Reduced Tax Rates: This directly impacts tax revenue for the Government. The UK has the lowest tax rate amongst other producers:
[T]he UK effective tax rate since 1990 has averaged 18%, compared to 31% for Germany, 33% for Denmark, 46% for Norway and 48% for the Netherlands. Whereas in 2017 the UK Government received just US $1.86 from each barrel of oil, its North Sea neighbours received respectively $10.35, $8.45, $13.53 and $10.78.
Decommissioning:
Almost half of the costs of decommissioning are set to be covered by the taxpayer.
That’s a sobering thought as we project into a future where the sun sets on North Sea oil and gas production. This is a fairly unique situation compared to other industrial operations, whereby favouritism is apparently extended to the oil industry.
There is a lot of uncertainly related to future decommissioning costs. So its unknown what the final taxpayer bill may eventually be. Estimates range from £58 billion to £100 billion.
To add insult to injury, the Government back in 2013 set up a bizarre legislative process that would make it almost impossible for future Governments to change the rules. It gave companies:
a legal guarantee that future elected governments could not change the tax rules on decommissioning. The new Decommissioning Relief Deeds specified that if a future elected government were to change the tax rules — conventionally always seen as a sovereign matter — it would have to compensate the companies from the public purse.
A familiar Government mantra is jobs, jobs and even more jobs. But what this report clearly points out is that jobs are expendable.
Jobs in the industry have steadily declined. Even during periods when the oil price was high.
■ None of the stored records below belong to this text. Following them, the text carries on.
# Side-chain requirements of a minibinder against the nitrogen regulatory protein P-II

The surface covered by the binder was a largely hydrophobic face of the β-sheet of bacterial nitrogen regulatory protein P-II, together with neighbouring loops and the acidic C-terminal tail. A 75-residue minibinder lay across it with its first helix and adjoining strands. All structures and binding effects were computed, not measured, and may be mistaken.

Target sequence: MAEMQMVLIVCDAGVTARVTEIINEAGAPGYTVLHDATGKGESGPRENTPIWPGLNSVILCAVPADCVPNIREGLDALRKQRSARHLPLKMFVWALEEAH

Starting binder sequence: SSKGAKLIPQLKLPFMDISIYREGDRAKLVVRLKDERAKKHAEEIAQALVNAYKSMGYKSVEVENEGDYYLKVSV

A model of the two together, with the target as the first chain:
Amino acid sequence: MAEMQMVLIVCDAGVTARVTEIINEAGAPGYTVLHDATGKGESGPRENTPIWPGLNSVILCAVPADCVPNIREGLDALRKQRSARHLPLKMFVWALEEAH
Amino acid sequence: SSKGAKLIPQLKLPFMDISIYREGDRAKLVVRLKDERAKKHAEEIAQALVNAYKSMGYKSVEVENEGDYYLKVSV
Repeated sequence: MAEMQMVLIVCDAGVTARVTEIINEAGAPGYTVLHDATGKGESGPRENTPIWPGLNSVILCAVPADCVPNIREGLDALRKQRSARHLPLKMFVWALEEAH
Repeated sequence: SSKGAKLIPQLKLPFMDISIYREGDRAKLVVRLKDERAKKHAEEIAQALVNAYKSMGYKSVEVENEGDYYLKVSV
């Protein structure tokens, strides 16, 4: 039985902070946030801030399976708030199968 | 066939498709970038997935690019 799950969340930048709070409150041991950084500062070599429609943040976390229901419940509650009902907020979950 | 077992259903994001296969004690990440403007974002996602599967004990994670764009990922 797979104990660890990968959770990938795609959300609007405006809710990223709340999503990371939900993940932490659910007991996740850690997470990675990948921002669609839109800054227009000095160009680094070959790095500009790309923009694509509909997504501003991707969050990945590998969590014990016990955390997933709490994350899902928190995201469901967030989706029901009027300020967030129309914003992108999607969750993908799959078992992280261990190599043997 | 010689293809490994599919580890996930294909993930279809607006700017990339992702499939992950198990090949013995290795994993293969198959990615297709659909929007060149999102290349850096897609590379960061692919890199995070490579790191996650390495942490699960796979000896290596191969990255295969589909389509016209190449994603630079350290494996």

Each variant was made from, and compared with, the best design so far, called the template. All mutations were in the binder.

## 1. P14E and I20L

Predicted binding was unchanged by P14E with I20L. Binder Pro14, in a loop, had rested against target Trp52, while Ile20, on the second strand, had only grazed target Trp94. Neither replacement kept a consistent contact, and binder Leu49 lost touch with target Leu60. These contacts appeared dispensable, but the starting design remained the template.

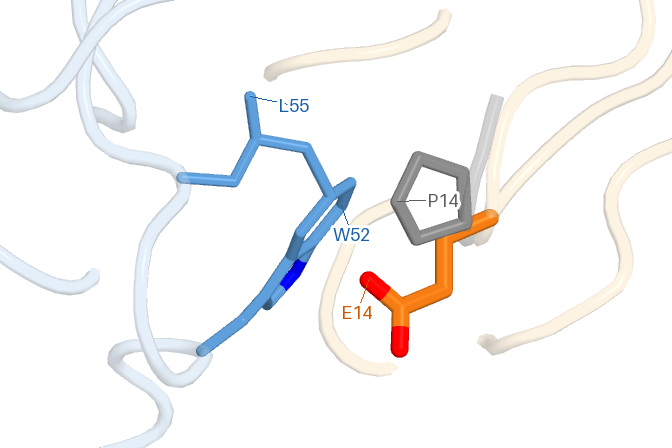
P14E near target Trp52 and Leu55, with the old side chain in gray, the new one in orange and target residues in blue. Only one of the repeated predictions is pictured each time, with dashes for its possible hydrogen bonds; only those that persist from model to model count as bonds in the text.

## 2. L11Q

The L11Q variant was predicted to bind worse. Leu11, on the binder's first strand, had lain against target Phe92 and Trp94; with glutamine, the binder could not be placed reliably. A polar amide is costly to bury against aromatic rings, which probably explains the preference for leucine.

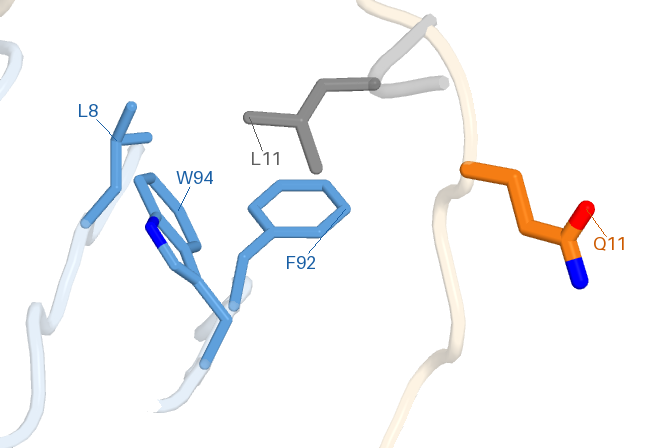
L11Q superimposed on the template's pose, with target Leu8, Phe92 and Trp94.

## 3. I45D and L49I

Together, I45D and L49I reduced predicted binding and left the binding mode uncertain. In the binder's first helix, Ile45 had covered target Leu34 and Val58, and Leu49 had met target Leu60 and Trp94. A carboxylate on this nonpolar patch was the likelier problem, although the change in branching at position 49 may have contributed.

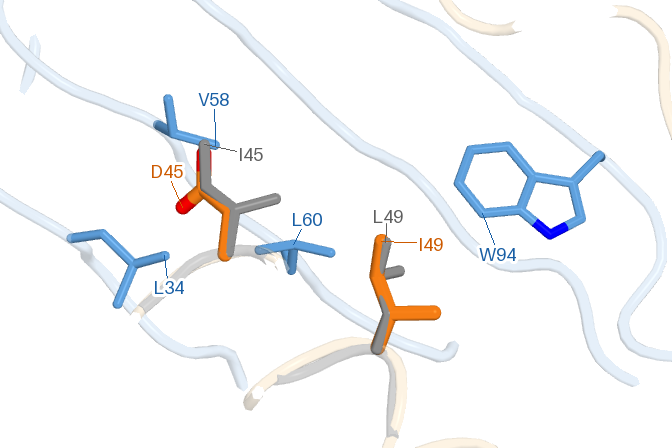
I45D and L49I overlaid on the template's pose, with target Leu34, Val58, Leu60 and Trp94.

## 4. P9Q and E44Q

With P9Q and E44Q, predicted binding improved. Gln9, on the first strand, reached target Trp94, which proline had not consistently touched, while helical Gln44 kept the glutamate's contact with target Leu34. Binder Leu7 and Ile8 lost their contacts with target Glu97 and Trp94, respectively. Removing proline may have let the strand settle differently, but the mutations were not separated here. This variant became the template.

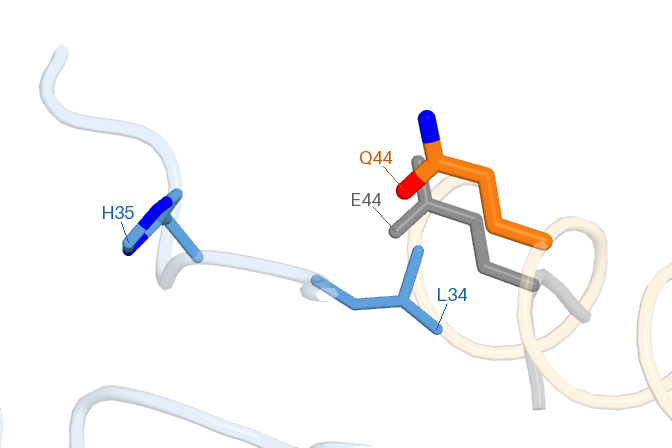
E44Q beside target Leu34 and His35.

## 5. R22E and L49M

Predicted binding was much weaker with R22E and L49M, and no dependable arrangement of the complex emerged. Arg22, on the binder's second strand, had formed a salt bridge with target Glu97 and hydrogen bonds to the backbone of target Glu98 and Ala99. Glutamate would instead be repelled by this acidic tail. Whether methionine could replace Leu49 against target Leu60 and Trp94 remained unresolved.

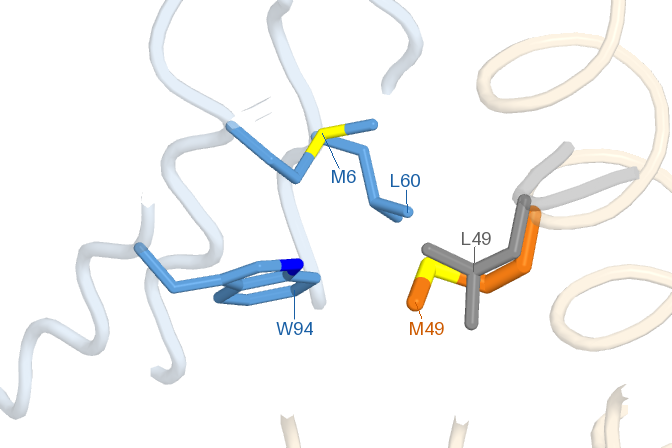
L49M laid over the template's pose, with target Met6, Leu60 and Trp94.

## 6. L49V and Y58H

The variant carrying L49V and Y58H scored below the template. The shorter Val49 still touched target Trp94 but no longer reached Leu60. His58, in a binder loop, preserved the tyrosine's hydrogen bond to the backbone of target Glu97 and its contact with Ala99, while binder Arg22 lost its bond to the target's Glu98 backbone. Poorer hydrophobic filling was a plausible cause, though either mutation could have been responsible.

Its all about the bottom line regardless.
The report sets out a plan in which a Just Transition of industry and jobs over to a renewables based economy can take place. It makes sense with the cost of renewables dropping and with energy costs across the board set to drop.
There are two choices. Either the transition can be planned or the oil and gas industry will find itself displaced through natural selection. There is a high likelihood that climate change will force the issue at some point.
Meanwhile the contradictions continue as the UK Government announces plans to install electric car chargepoints in every new-build home in England.
What has become clear here is that whatever public announcement is being made on climate change by Government, it’s the opposite of the actual intent. Plain logic dictates that you cannot achieve net zero emissions and maximise oil and gas extraction at the same time. Therefore the answer to the question posed by this article is pretty obvious.